Ce citoyen du monde, nourri à la source des cultures et des langues africaines de ses origines, a toujours oeuvré à l’avènement d’une humanité nouvelle. Il a invité les Africains, ses frères de couleur, à rester fidèles à leur foi dans la vie et aux amis d’Europe et d’ailleurs, à construire les bases d’un partenariat humaniste où les intérêts immédiats sauraient céder la place à une véritable symbiose des coeurs et des esprits. Pour lui, le dialogue des cultures auquel il nous invite à participer ne doit nullement signifier le gommage des différences culturelles. Au contraire, il convient de maintenir des identités culturelles à l’intérieur de cette Civilisation de l’Universel qui sera, je le cite, « l’oeuvre commune de toutes les races, de toutes les civilisations différentes ou ne sera pas ». « Chacun doit ainsi s’enraciner dans les valeurs de son ethnie, de son Continent, de sa Nation pour être, et, à partir de là, pouvoir s’ouvrir aux apports fécondants des autres pour s’épanouir et fleurir dans l’inédit de la concorde »
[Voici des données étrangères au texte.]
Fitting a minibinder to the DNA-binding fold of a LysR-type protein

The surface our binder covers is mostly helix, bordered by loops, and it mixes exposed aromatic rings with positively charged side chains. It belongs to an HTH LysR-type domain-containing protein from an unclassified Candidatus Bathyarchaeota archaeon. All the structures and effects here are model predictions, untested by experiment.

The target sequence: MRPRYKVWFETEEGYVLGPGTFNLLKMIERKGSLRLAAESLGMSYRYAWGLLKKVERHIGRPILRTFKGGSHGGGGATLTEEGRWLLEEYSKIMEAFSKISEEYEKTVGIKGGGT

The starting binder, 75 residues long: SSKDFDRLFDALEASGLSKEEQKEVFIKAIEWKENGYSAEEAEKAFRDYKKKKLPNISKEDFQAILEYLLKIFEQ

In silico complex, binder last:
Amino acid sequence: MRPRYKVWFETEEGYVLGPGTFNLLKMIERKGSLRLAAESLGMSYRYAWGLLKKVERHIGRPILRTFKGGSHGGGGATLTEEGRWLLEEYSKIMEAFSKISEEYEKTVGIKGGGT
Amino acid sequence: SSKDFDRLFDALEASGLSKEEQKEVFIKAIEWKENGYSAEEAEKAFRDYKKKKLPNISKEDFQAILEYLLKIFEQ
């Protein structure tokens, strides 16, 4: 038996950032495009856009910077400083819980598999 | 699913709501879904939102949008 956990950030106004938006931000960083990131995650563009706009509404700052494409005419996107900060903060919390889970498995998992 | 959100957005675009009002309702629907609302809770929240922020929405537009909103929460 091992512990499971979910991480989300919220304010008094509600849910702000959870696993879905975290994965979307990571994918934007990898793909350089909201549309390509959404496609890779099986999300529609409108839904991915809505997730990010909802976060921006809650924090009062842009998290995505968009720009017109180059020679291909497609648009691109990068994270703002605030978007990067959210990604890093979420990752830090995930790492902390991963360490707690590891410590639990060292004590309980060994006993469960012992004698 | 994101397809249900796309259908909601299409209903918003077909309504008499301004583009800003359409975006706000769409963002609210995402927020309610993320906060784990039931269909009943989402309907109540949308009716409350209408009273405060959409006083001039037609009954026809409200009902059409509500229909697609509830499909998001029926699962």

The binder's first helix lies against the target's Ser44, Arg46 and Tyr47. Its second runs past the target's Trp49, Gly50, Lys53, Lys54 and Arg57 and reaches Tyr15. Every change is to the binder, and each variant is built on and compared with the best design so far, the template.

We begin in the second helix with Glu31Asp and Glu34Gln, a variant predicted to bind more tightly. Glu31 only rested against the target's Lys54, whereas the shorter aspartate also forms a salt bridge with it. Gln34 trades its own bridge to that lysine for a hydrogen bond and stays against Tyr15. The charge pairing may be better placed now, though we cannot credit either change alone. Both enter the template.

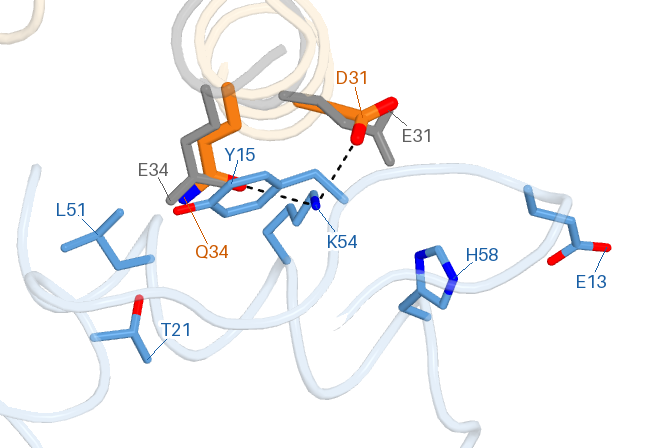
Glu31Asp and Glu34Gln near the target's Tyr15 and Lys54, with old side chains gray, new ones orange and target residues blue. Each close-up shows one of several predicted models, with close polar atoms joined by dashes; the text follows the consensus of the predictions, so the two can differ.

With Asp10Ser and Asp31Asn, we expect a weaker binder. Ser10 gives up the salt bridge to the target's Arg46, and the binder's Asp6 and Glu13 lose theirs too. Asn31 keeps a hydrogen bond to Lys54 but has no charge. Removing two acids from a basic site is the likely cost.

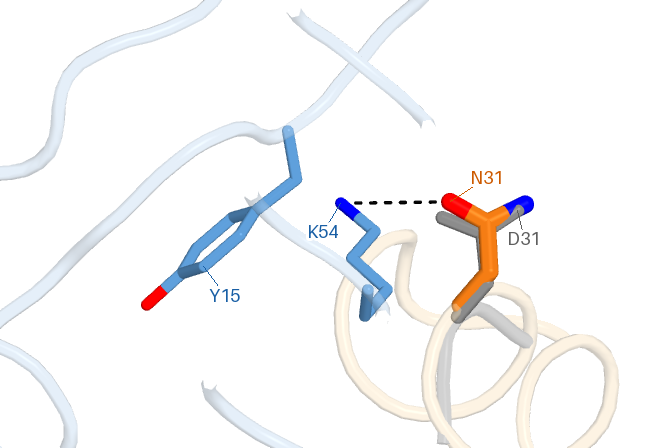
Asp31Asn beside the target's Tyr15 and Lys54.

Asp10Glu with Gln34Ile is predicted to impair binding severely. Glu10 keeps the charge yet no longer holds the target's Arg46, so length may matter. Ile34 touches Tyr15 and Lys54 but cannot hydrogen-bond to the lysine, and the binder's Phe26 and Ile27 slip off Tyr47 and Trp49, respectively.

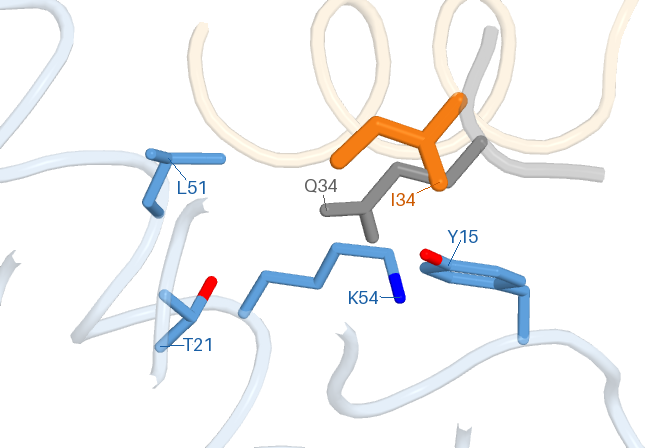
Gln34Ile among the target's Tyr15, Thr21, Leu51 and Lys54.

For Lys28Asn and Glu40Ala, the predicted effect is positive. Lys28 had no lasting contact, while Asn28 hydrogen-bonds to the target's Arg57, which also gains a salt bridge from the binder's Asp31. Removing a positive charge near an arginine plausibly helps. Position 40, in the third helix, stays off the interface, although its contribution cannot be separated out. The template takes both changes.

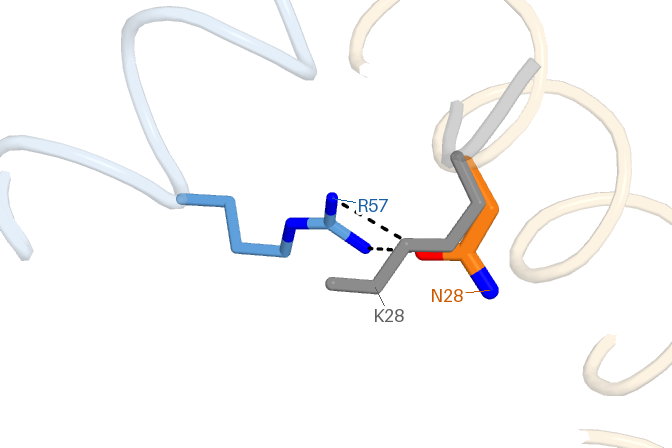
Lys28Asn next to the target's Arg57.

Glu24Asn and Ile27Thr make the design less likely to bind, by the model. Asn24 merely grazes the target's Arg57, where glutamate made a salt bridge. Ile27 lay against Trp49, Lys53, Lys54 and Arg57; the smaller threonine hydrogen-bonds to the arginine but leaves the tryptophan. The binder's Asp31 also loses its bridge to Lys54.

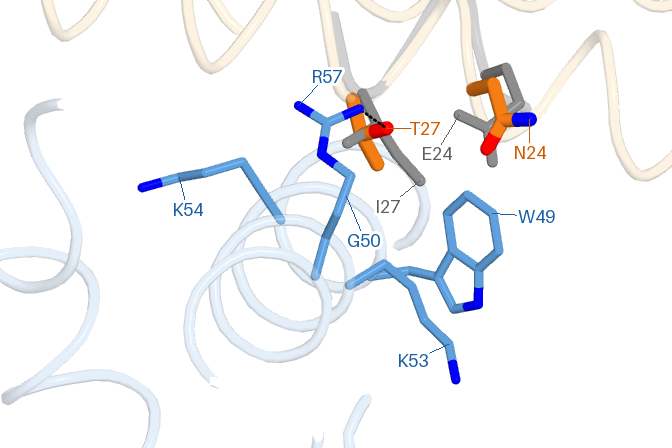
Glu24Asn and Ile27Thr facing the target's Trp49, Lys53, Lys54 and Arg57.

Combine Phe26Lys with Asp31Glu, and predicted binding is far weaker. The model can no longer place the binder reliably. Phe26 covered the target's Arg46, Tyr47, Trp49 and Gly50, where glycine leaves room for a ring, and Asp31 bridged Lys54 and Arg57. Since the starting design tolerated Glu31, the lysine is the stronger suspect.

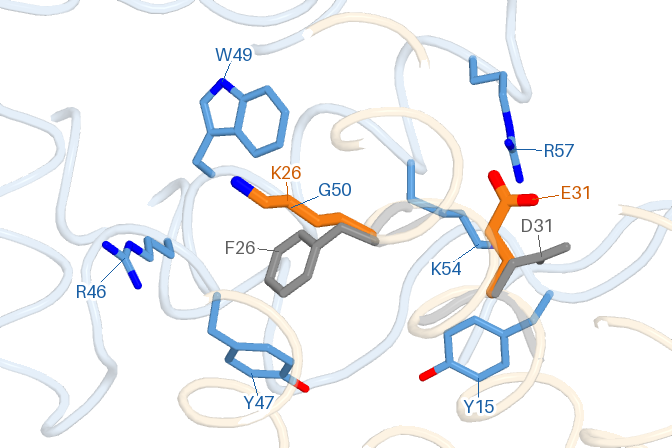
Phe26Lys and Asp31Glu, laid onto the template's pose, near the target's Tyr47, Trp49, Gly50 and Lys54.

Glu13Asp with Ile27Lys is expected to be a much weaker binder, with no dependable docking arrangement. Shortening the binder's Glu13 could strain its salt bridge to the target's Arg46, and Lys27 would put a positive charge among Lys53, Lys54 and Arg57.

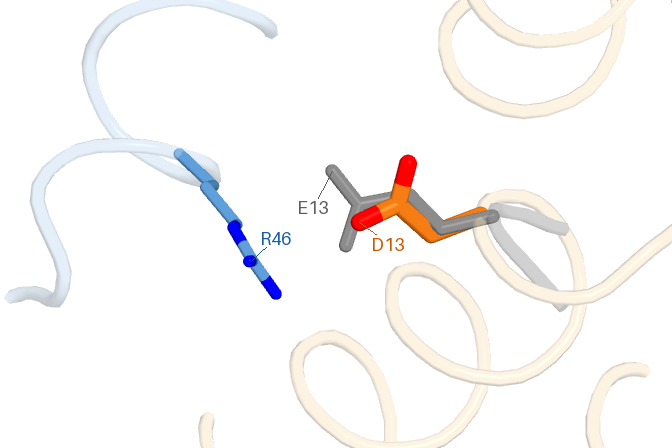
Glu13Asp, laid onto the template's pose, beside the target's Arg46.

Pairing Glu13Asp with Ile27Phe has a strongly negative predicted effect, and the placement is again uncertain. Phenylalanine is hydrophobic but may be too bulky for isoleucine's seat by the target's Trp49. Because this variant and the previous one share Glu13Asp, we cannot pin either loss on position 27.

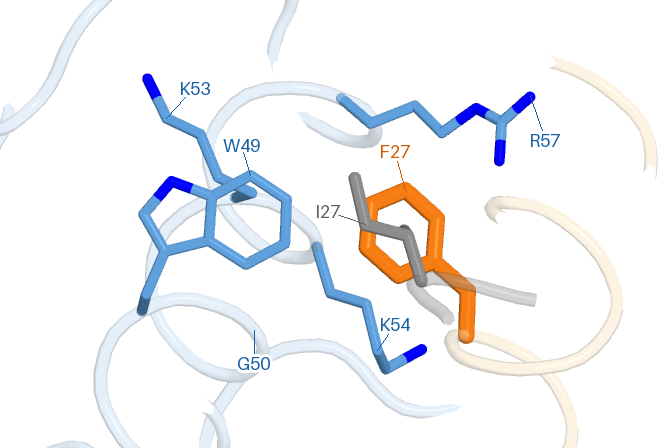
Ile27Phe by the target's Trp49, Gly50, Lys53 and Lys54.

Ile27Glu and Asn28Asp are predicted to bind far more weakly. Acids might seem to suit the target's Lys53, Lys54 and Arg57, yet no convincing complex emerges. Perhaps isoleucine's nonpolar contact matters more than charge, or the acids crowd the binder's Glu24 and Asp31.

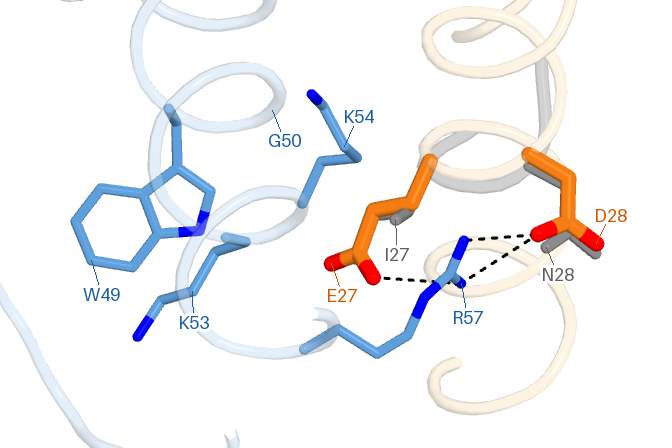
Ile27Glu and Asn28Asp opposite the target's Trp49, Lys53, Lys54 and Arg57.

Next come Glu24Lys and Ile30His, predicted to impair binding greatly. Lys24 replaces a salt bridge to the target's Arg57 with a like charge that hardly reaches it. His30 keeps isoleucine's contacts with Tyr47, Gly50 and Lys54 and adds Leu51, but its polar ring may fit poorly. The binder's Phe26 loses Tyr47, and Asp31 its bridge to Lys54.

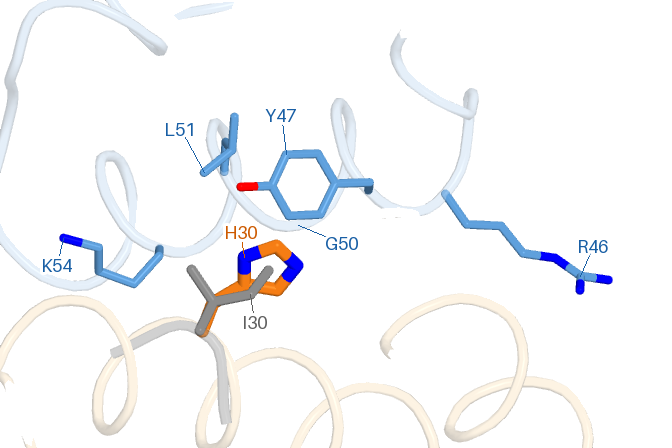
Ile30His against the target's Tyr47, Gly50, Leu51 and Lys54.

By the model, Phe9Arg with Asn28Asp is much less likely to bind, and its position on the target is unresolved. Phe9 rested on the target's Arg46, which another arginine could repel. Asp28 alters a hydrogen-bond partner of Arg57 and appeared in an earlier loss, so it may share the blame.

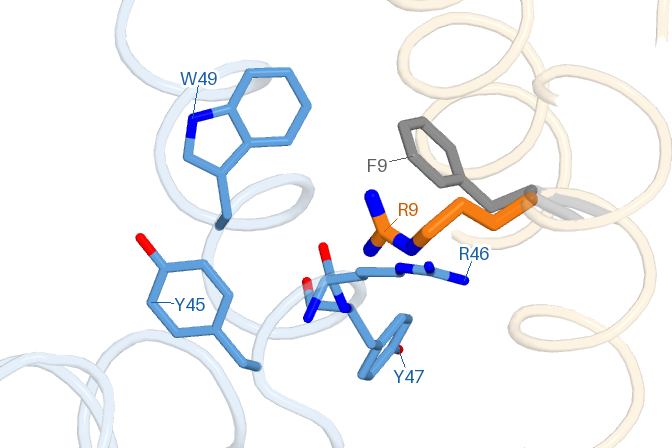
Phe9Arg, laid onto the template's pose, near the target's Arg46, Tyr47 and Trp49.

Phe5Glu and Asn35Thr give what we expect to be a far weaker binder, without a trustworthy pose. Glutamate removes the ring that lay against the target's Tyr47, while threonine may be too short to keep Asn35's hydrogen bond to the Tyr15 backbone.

Permettez-moi de terminer par une anecdote que vous connaissez bien. J’ai lu que des milliers de mouettes s’étaient abattues sur le pont Senghor à peine construit et y avaient pris résidence à la grande stupéfaction de tous. Les savants ont avancé des causes alimentaires ou climatiques pour expliquer ce phénomène inédit. Et pourquoi ne pas penser que les mouettes avaient été, comme vous, attirées par le nom de Senghor, lui qui les avait si merveilleusement magnifiées ?

« Je chante … La poussière des vagues et le ventre des mouettes Toutes vies murmurantes sous le vent »

Monsieur le Président, Mesdames, Messieurs,

Conservons jalousement ce souvenir précieux d’une si chaleureuse journée qui a su créer dans cette plaisante ville de Nantes une présence africaine et a permis à l’âme nantaise de pénétrer l’Afrique profonde et généreuse. De cette intense communion des âmes devrait naître une communauté de pensée, d’inspirations et d’idéaux qui constituent la véritable alliance, celle du coeur et de l’intelligence.